The Quiet Complexity of Student Wellbeing
While the conversation around student mental health has grown in recent years, Chehab believes the real challenge lies deeper in how institutions interpret and act on that data.
Wellbeing, in many cases, remains difficult to measure, standardise, and integrate into decision-making.
BuzzGage aims to change that by introducing structure without losing the human context behind the data.
It’s a delicate balance: building systems that are rigorous enough for institutions, yet sensitive enough for the students they serve.

“In times of crisis, what students carry into the classroom is often unseen, yet it directly shapes how they learn, engage, and recover,” Chehab said at the launch of the framework. “This framework is designed to make that invisible layer visible, so schools and systems can respond with clarity, responsibility, and care at scale.” [Quote from official press release]
Looking Ahead
From all indications, the vision for BuzzGage goes beyond being a standalone product.

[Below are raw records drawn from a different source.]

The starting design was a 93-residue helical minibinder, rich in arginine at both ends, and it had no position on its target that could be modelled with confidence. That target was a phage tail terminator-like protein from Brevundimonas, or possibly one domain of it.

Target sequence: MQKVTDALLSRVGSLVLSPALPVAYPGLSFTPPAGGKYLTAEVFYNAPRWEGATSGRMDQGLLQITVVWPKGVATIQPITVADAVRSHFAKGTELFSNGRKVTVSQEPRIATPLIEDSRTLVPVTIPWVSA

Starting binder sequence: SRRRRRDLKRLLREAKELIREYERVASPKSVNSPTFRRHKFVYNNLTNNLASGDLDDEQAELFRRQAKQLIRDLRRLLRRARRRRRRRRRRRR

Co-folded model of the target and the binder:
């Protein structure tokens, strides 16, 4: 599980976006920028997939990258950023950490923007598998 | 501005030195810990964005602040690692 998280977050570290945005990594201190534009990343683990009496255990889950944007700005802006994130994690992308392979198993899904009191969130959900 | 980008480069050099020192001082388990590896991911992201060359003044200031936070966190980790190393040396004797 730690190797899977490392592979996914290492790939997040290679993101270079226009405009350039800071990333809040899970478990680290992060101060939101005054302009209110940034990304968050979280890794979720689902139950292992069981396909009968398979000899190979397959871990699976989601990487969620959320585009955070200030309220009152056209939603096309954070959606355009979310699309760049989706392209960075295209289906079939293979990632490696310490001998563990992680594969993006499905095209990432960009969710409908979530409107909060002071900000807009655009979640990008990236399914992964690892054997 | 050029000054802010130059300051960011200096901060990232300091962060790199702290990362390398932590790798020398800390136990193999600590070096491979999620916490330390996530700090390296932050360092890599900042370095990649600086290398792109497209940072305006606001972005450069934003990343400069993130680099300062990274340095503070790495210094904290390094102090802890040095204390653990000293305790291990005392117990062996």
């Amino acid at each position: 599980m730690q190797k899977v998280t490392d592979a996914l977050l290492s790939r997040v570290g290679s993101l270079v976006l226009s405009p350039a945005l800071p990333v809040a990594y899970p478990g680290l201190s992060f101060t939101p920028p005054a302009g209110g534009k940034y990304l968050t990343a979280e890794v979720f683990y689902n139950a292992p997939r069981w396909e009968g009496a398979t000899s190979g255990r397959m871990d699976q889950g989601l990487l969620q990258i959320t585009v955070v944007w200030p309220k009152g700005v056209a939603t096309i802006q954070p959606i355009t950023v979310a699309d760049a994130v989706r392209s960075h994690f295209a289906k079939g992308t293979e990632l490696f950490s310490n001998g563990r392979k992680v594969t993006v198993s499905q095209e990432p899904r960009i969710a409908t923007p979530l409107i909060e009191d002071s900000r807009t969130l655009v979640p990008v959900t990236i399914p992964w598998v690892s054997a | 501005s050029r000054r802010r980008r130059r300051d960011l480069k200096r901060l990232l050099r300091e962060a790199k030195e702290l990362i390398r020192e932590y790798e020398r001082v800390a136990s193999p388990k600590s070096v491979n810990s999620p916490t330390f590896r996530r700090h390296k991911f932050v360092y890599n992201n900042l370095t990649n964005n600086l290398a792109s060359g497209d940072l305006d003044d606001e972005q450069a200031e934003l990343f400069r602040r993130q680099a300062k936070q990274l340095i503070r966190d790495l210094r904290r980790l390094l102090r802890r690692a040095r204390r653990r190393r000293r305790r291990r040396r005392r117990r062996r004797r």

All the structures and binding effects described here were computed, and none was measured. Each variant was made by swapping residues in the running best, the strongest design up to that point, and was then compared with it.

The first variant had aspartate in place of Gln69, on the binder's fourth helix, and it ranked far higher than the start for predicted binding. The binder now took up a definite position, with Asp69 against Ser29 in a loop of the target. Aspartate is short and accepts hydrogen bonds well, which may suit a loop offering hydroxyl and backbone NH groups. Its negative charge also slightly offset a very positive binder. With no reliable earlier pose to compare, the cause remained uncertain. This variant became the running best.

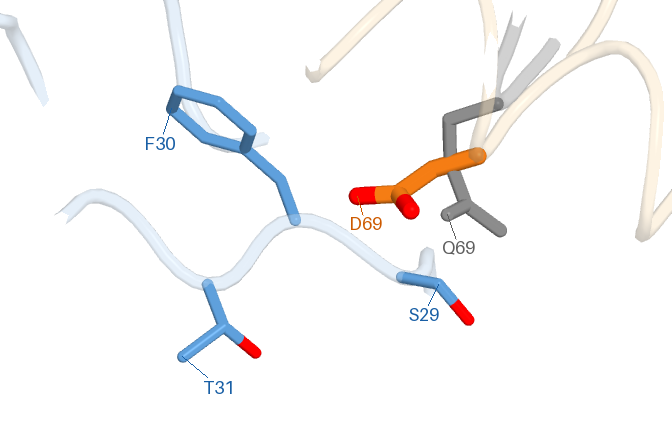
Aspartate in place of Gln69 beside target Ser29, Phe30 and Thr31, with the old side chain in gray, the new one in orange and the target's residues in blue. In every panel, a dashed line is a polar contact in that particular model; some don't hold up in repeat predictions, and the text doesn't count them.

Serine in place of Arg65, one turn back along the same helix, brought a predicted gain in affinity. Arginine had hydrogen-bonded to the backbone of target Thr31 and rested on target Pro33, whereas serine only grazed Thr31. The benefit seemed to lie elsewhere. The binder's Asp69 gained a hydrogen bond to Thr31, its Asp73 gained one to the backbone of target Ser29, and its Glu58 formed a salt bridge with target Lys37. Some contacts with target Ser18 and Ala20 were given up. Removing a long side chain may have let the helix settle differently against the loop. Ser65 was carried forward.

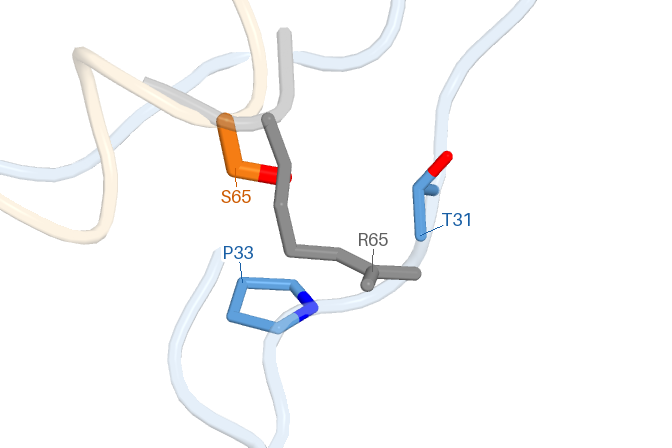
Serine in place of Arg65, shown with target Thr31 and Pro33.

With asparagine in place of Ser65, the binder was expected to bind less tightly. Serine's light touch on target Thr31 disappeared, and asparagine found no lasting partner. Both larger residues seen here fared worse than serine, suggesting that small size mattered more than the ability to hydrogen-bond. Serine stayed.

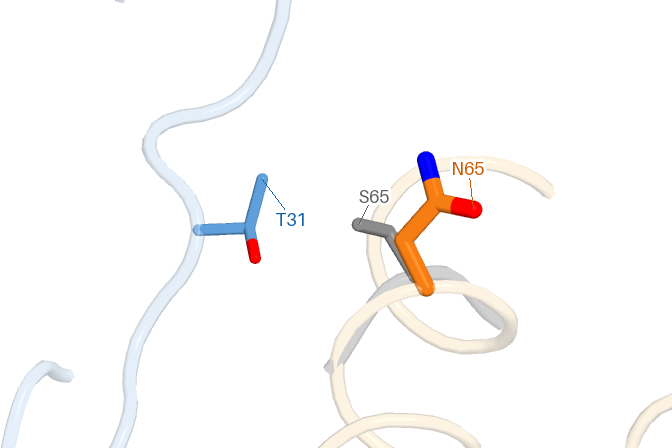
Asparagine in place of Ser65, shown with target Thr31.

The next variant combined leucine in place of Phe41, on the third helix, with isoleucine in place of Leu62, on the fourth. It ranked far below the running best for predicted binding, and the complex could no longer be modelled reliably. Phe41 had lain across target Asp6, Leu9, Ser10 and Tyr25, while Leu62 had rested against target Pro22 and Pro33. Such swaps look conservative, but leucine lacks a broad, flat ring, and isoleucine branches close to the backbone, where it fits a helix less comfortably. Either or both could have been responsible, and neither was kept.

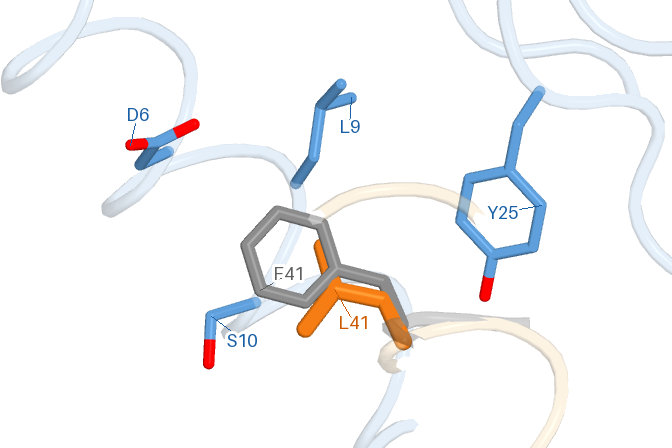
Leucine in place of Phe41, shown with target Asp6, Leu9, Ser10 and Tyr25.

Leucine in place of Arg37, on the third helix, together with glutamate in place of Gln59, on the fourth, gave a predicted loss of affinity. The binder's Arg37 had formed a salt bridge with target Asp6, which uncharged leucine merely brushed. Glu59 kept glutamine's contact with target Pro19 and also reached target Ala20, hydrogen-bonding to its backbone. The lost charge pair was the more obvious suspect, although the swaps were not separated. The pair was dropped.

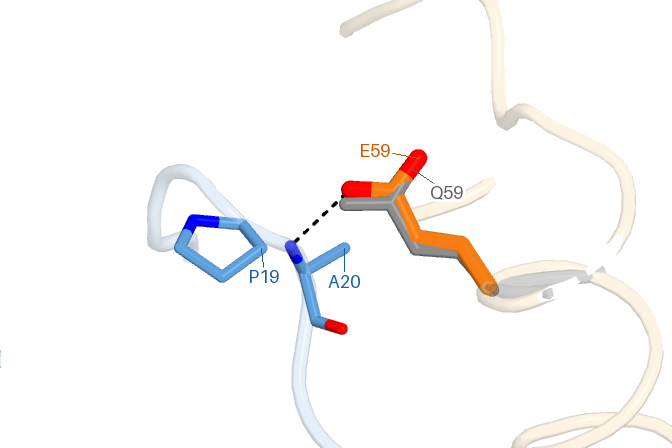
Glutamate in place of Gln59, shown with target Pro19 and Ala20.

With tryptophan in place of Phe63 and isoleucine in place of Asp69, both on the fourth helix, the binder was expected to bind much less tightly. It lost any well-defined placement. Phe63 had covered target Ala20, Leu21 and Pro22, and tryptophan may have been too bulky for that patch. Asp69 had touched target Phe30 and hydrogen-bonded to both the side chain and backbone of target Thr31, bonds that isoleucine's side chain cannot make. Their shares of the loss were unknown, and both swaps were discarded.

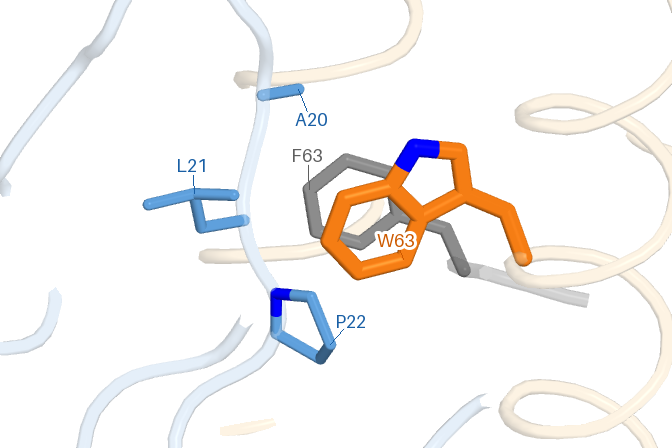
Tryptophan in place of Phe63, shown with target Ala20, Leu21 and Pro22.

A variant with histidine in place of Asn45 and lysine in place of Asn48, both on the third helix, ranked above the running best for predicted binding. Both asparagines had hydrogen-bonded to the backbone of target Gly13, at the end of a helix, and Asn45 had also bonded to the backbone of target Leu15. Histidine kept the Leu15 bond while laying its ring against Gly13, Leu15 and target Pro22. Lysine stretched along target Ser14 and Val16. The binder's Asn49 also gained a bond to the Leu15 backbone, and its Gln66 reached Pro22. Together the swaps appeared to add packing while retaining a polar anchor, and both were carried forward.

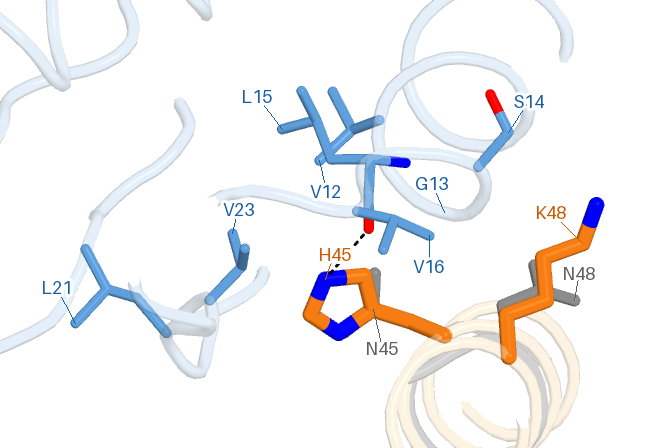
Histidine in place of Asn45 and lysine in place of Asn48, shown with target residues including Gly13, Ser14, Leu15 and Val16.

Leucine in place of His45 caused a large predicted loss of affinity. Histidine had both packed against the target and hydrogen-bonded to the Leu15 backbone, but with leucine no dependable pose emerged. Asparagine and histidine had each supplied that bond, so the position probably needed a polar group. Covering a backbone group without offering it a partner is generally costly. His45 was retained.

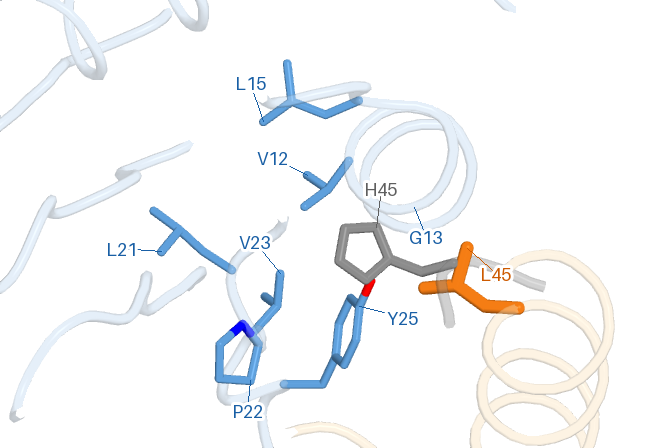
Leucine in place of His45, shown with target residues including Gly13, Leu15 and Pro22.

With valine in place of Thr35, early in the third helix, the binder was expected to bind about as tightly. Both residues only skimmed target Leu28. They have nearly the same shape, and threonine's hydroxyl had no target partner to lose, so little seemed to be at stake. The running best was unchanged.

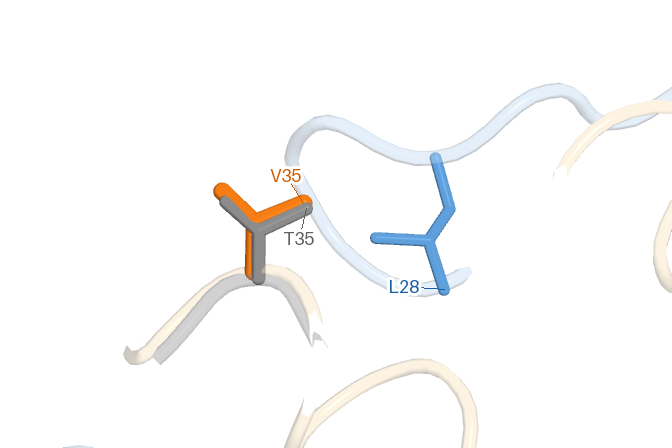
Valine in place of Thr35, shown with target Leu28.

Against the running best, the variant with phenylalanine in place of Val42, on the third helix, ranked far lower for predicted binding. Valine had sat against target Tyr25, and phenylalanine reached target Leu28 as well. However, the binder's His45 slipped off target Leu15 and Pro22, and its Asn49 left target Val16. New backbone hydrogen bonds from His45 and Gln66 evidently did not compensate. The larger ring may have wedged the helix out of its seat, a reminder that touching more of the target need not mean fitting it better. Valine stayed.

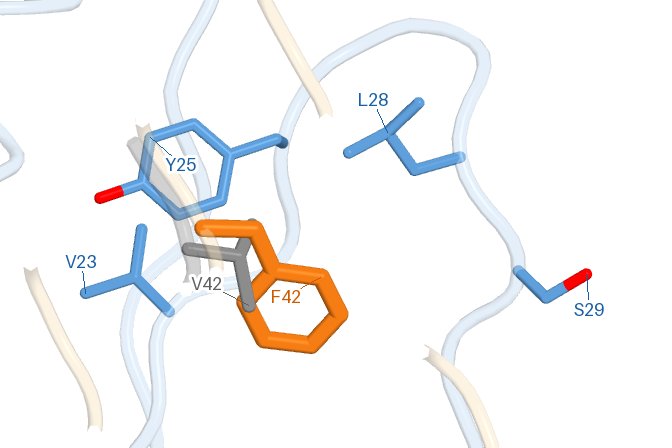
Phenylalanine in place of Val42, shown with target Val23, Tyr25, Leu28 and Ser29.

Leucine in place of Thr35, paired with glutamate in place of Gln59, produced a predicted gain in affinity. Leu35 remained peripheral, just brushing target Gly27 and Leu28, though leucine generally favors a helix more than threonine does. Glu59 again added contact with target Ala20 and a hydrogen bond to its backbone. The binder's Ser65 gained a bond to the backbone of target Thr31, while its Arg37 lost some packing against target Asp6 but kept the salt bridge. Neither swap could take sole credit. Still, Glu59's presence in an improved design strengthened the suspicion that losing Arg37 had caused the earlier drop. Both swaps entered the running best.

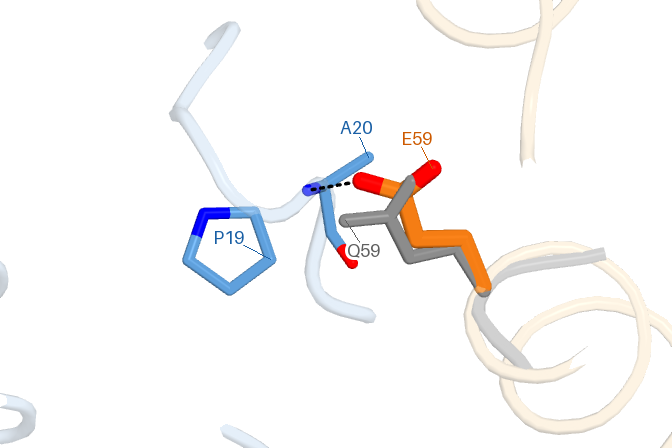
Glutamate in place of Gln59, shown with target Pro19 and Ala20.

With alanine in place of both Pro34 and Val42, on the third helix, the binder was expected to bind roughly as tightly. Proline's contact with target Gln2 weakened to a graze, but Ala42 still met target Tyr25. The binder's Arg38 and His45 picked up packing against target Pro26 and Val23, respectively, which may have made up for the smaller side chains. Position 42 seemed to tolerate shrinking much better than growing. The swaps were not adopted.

Chehab sees it evolving into something much bigger, an infrastructure layer for how education systems understand student wellbeing globally.
“This is an opportunity to share knowledge and build something that supports institutions at scale,” he says.

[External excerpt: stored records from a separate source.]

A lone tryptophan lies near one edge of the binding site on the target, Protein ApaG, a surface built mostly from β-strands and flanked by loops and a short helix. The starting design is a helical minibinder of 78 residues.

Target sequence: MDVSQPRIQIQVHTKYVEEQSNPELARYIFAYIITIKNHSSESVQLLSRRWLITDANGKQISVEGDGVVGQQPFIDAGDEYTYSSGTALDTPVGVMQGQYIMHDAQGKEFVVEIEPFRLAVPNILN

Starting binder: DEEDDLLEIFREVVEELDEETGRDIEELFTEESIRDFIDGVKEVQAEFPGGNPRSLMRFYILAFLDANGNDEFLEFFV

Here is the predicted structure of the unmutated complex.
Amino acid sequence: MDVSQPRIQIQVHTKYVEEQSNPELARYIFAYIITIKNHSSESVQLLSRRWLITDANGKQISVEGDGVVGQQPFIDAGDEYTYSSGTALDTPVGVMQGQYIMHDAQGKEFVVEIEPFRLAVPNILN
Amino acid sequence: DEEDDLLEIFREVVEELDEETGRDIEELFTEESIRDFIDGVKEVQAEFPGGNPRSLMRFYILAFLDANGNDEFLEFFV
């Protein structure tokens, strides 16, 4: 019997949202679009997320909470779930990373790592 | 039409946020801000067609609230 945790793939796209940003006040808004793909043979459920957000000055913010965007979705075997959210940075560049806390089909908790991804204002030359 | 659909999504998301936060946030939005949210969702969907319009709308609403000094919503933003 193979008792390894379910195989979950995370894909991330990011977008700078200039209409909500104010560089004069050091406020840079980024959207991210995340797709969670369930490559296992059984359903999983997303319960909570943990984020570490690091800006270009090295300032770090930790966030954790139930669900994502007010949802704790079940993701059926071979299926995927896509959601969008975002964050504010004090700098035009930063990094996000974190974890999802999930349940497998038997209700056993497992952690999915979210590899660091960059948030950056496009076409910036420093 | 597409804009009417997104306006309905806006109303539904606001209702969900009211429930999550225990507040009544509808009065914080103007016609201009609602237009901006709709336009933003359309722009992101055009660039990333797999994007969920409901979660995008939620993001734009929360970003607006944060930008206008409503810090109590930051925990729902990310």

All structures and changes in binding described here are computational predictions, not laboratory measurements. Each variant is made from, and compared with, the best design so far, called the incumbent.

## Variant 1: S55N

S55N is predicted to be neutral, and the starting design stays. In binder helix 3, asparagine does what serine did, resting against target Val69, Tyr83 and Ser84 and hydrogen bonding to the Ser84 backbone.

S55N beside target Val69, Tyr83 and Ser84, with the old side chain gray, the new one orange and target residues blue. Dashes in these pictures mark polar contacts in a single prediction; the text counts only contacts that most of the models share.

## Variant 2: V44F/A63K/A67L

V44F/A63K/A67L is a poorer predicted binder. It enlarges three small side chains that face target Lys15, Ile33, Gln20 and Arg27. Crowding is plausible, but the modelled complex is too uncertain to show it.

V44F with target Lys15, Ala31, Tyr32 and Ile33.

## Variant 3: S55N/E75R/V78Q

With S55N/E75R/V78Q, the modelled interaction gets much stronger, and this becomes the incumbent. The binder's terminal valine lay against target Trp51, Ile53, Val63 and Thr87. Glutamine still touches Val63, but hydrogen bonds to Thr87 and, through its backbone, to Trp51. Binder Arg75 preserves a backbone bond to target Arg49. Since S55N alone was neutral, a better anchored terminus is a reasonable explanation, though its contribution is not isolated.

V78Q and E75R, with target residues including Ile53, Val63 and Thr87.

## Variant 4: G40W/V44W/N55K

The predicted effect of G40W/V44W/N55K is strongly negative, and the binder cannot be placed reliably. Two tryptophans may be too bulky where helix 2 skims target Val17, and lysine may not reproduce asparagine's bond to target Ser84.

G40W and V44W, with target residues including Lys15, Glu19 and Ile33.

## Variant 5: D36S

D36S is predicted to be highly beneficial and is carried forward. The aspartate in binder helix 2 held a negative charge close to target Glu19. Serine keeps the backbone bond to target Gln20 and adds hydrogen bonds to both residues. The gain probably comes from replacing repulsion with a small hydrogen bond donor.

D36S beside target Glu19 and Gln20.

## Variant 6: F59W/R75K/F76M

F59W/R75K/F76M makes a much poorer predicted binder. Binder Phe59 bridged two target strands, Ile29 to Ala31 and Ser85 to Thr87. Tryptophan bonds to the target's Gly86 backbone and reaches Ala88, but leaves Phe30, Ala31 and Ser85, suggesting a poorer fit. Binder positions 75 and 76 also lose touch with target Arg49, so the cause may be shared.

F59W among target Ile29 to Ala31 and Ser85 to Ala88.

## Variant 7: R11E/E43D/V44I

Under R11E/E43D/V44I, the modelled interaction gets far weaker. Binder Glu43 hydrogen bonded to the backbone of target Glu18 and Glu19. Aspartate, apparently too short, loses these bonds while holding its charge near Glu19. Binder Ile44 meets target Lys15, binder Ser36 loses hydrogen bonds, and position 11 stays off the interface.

The initiative will launch in Qatar, a Qatar Financial Centre–registered company and member of the Qatar Science & Technology Park ecosystem, with potential expansion across affected countries in the GCC and wider Middle East, including the UAE, Saudi Arabia, Lebanon, Jordan, Kuwait, and Bahrain. The ambition is to support tens of millions of students across primary, middle, and secondary education.
In a world where crises are becoming more frequent and complex, that ambition feels both timely and necessary.
When asked what advice he would give to founders building in complex, system-heavy industries, Chehab keeps it simple:
“Just go out there and build. You’ll learn by doing.”
The Bigger Picture
BuzzGage is still early in its journey. But its core idea, which is treating student wellbeing as a system-level challenge rather than an individual one, points to a larger shift in how education might evolve.
Ultimately, the question isn’t just how schools help students recover. It is whether they are equipped to understand what recovery truly means.